◆ Saved entries ◆
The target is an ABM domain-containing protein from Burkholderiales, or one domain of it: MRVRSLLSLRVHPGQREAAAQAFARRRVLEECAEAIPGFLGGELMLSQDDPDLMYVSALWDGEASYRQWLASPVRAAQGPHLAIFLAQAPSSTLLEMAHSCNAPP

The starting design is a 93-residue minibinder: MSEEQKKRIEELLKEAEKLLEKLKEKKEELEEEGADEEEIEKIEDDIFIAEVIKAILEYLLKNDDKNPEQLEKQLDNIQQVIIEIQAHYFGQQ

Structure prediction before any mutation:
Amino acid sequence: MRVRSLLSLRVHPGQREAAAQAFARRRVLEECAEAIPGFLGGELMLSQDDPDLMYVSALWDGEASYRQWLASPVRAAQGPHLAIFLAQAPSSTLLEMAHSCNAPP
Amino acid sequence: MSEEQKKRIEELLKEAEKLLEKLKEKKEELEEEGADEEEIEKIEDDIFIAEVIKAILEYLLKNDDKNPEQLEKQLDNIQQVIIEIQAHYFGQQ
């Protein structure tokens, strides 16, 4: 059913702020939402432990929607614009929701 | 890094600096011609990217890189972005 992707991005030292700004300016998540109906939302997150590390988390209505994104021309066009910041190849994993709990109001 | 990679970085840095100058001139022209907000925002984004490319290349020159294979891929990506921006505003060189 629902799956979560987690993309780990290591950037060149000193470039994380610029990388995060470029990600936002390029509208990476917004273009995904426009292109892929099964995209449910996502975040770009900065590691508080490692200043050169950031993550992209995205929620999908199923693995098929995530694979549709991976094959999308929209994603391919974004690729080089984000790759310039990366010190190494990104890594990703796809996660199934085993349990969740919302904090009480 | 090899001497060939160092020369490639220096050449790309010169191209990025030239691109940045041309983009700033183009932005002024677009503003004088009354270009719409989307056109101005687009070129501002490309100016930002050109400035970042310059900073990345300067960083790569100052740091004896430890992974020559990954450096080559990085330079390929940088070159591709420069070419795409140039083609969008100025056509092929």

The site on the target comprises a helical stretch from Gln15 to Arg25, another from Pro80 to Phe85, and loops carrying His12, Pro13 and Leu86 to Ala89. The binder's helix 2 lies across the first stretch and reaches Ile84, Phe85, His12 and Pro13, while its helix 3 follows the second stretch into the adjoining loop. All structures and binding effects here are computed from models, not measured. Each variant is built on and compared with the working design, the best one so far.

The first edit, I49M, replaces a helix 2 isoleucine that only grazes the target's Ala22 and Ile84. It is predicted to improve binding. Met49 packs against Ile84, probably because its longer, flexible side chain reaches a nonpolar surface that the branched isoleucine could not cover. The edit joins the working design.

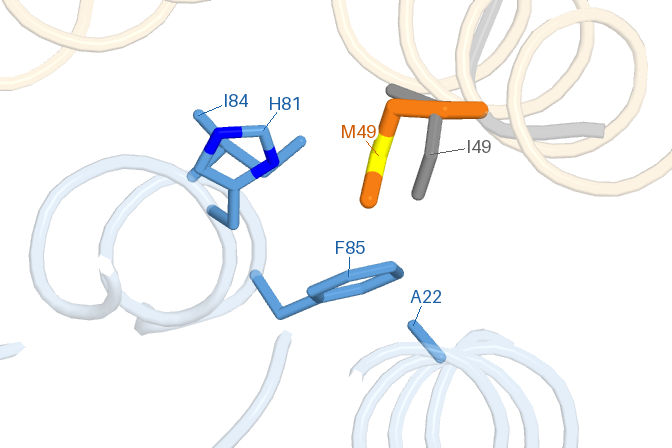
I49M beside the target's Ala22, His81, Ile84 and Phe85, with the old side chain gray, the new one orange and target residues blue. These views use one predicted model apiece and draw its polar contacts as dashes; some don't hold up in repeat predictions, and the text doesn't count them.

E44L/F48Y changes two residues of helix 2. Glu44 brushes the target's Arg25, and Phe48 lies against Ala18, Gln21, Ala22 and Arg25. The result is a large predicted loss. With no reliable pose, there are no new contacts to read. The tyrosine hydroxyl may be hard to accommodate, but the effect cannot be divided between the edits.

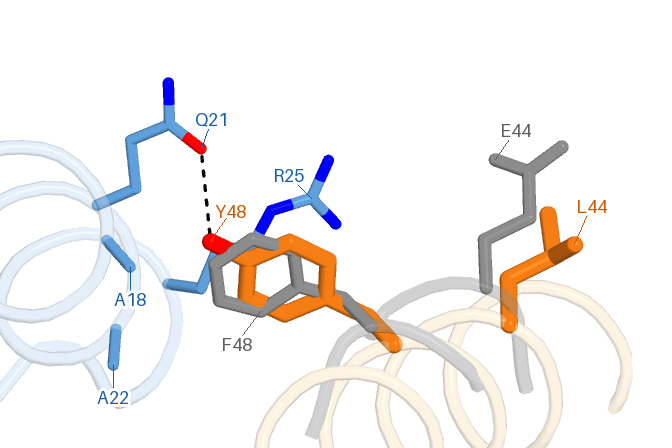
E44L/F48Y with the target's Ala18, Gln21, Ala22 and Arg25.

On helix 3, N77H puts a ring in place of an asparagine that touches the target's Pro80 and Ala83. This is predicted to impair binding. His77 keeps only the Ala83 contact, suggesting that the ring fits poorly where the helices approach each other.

--

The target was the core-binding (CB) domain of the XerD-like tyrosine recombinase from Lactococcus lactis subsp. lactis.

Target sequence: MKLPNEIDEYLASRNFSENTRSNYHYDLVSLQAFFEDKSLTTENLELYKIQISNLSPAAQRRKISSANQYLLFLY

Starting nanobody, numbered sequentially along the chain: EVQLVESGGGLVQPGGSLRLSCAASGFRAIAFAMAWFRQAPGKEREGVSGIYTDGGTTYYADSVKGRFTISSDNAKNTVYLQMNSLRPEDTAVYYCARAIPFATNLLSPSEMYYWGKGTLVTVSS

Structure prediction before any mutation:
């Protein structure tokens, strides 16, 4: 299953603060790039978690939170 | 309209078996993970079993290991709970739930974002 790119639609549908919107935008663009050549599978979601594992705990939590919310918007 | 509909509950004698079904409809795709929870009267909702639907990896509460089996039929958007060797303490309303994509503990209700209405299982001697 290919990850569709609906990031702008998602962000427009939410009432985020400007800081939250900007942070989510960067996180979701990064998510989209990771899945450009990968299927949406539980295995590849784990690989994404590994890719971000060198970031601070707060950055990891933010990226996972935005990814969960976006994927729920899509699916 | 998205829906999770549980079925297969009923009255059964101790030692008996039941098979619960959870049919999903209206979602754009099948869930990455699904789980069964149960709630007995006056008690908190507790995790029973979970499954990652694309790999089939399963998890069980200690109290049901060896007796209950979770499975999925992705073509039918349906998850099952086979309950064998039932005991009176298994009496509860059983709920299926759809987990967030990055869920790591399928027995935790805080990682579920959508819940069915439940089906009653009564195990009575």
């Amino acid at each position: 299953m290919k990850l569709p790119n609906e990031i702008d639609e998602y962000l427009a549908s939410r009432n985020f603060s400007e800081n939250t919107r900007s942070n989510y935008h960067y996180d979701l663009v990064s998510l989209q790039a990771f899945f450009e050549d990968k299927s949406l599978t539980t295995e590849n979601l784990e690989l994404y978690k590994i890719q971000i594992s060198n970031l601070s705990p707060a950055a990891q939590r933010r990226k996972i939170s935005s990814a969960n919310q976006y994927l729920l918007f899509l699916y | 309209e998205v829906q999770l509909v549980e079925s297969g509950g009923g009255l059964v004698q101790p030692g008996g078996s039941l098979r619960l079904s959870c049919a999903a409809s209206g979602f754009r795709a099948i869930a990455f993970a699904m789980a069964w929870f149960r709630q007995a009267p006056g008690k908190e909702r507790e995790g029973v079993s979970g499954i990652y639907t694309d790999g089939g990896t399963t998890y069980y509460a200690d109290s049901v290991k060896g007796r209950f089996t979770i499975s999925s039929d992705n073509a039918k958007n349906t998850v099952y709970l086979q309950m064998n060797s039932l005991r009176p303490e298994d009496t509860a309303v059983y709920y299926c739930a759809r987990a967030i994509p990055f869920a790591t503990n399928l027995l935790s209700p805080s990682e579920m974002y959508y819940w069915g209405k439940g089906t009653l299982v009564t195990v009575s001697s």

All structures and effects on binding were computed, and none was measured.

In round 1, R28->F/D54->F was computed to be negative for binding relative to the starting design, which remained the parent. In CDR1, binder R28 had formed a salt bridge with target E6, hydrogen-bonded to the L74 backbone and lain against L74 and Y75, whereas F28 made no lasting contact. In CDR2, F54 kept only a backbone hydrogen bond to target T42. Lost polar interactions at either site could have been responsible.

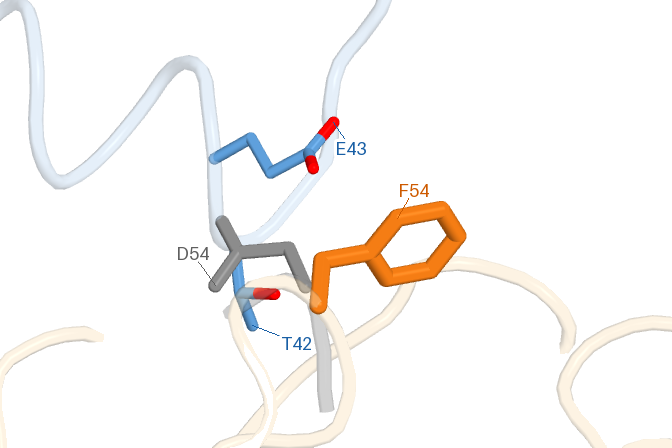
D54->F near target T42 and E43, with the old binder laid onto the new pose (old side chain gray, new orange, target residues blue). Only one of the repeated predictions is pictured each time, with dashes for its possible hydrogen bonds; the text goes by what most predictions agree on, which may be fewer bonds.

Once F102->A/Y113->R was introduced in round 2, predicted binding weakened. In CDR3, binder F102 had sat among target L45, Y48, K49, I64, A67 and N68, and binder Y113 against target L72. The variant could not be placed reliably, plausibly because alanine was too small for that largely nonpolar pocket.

◆ What this task involves ◆
Look through the entries above and report each line where the string "residues" occurs.

◆ Result ◆
I49M beside the target's Ala22, His81, Ile84 and Phe85, with the old side chain gray, the new one orange and target residues blue. These views use one predicted model apiece and draw its polar contacts as dashes; some don't hold up in repeat predictions, and the text doesn't count them.
E44L/F48Y changes two residues of helix 2. Glu44 brushes the target's Arg25, and Phe48 lies against Ala18, Gln21, Ala22 and Arg25. The result is a large predicted loss. With no reliable pose, there are no new contacts to read. The tyrosine hydroxyl may be hard to accommodate, but the effect cannot be divided between the edits.
D54->F near target T42 and E43, with the old binder laid onto the new pose (old side chain gray, new orange, target residues blue). Only one of the repeated predictions is pictured each time, with dashes for its possible hydrogen bonds; the text goes by what most predictions agree on, which may be fewer bonds.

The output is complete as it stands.